* _Your objective_:
The data below should be printed in full, exactly, and without any of its images.

Dataset entries:
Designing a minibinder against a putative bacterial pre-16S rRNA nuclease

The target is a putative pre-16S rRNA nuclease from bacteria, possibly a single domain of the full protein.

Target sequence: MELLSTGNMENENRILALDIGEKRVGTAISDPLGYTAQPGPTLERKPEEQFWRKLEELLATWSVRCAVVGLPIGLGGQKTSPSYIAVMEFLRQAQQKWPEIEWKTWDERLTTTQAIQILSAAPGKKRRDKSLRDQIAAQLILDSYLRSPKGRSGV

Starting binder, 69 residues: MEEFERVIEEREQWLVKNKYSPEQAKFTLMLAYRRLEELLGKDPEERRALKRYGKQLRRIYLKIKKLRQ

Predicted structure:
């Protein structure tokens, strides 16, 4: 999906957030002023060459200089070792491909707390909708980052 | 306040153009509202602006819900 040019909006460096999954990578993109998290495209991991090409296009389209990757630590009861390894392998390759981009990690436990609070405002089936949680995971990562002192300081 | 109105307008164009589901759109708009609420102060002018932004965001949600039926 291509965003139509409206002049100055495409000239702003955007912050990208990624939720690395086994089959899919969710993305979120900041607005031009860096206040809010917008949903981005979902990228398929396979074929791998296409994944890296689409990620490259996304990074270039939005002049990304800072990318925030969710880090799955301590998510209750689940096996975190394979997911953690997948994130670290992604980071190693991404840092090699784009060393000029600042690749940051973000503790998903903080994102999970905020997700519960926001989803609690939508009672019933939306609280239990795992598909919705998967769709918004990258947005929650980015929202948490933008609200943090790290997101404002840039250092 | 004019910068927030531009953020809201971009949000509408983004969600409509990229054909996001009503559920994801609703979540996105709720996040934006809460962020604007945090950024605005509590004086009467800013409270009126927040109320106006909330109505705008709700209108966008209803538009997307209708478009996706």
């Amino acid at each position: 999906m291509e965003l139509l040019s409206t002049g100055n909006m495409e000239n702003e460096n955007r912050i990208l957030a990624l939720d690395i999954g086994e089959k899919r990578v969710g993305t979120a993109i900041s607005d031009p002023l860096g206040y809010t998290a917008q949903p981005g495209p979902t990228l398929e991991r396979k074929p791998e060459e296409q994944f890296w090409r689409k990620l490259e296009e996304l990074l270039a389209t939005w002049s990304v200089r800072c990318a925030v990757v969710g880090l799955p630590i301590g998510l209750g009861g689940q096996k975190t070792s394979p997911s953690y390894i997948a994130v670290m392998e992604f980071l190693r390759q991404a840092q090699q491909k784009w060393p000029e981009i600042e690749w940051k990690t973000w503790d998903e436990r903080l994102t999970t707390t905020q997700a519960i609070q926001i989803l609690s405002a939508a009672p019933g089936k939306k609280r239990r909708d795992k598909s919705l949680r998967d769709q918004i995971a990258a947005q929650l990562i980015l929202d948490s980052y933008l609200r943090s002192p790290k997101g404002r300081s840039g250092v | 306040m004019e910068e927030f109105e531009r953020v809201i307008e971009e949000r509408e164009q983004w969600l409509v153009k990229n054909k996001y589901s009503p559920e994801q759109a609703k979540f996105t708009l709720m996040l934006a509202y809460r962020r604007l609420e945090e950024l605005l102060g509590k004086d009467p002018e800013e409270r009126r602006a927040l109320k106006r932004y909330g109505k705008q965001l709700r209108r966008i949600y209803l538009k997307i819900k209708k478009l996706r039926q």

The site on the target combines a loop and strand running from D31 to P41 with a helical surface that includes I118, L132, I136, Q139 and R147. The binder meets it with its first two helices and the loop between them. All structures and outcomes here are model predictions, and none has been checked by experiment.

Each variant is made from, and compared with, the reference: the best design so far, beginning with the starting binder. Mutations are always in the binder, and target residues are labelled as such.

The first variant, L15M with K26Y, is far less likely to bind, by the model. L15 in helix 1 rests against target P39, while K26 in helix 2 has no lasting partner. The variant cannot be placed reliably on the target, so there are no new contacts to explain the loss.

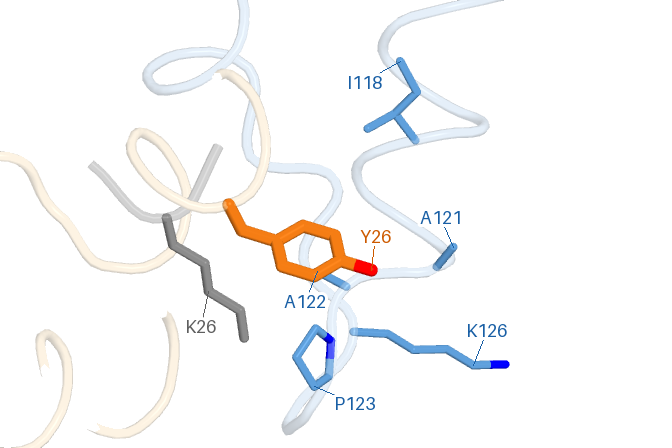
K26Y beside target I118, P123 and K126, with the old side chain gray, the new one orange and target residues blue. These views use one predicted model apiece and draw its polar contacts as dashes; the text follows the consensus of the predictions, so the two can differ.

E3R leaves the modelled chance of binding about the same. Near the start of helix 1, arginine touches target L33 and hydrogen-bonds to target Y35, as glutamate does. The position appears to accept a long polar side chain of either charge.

* _Expected answer_:
Designing a minibinder against a putative bacterial pre-16S rRNA nuclease

The target is a putative pre-16S rRNA nuclease from bacteria, possibly a single domain of the full protein.

Target sequence: MELLSTGNMENENRILALDIGEKRVGTAISDPLGYTAQPGPTLERKPEEQFWRKLEELLATWSVRCAVVGLPIGLGGQKTSPSYIAVMEFLRQAQQKWPEIEWKTWDERLTTTQAIQILSAAPGKKRRDKSLRDQIAAQLILDSYLRSPKGRSGV

Starting binder, 69 residues: MEEFERVIEEREQWLVKNKYSPEQAKFTLMLAYRRLEELLGKDPEERRALKRYGKQLRRIYLKIKKLRQ

Predicted structure:
């Protein structure tokens, strides 16, 4: 999906957030002023060459200089070792491909707390909708980052 | 306040153009509202602006819900 040019909006460096999954990578993109998290495209991991090409296009389209990757630590009861390894392998390759981009990690436990609070405002089936949680995971990562002192300081 | 109105307008164009589901759109708009609420102060002018932004965001949600039926 291509965003139509409206002049100055495409000239702003955007912050990208990624939720690395086994089959899919969710993305979120900041607005031009860096206040809010917008949903981005979902990228398929396979074929791998296409994944890296689409990620490259996304990074270039939005002049990304800072990318925030969710880090799955301590998510209750689940096996975190394979997911953690997948994130670290992604980071190693991404840092090699784009060393000029600042690749940051973000503790998903903080994102999970905020997700519960926001989803609690939508009672019933939306609280239990795992598909919705998967769709918004990258947005929650980015929202948490933008609200943090790290997101404002840039250092 | 004019910068927030531009953020809201971009949000509408983004969600409509990229054909996001009503559920994801609703979540996105709720996040934006809460962020604007945090950024605005509590004086009467800013409270009126927040109320106006909330109505705008709700209108966008209803538009997307209708478009996706």
């Amino acid at each position: 999906m291509e965003l139509l040019s409206t002049g100055n909006m495409e000239n702003e460096n955007r912050i990208l957030a990624l939720d690395i999954g086994e089959k899919r990578v969710g993305t979120a993109i900041s607005d031009p002023l860096g206040y809010t998290a917008q949903p981005g495209p979902t990228l398929e991991r396979k074929p791998e060459e296409q994944f890296w090409r689409k990620l490259e296009e996304l990074l270039a389209t939005w002049s990304v200089r800072c990318a925030v990757v969710g880090l799955p630590i301590g998510l209750g009861g689940q096996k975190t070792s394979p997911s953690y390894i997948a994130v670290m392998e992604f980071l190693r390759q991404a840092q090699q491909k784009w060393p000029e981009i600042e690749w940051k990690t973000w503790d998903e436990r903080l994102t999970t707390t905020q997700a519960i609070q926001i989803l609690s405002a939508a009672p019933g089936k939306k609280r239990r909708d795992k598909s919705l949680r998967d769709q918004i995971a990258a947005q929650l990562i980015l929202d948490s980052y933008l609200r943090s002192p790290k997101g404002r300081s840039g250092v | 306040m004019e910068e927030f109105e531009r953020v809201i307008e971009e949000r509408e164009q983004w969600l409509v153009k990229n054909k996001y589901s009503p559920e994801q759109a609703k979540f996105t708009l709720m996040l934006a509202y809460r962020r604007l609420e945090e950024l605005l102060g509590k004086d009467p002018e800013e409270r009126r602006a927040l109320k106006r932004y909330g109505k705008q965001l709700r209108r966008i949600y209803l538009k997307i819900k209708k478009l996706r039926q």

The site on the target combines a loop and strand running from D31 to P41 with a helical surface that includes I118, L132, I136, Q139 and R147. The binder meets it with its first two helices and the loop between them. All structures and outcomes here are model predictions, and none has been checked by experiment.

Each variant is made from, and compared with, the reference: the best design so far, beginning with the starting binder. Mutations are always in the binder, and target residues are labelled as such.

The first variant, L15M with K26Y, is far less likely to bind, by the model. L15 in helix 1 rests against target P39, while K26 in helix 2 has no lasting partner. The variant cannot be placed reliably on the target, so there are no new contacts to explain the loss.

K26Y beside target I118, P123 and K126, with the old side chain gray, the new one orange and target residues blue. These views use one predicted model apiece and draw its polar contacts as dashes; the text follows the consensus of the predictions, so the two can differ.

E3R leaves the modelled chance of binding about the same. Near the start of helix 1, arginine touches target L33 and hydrogen-bonds to target Y35, as glutamate does. The position appears to accept a long polar side chain of either charge.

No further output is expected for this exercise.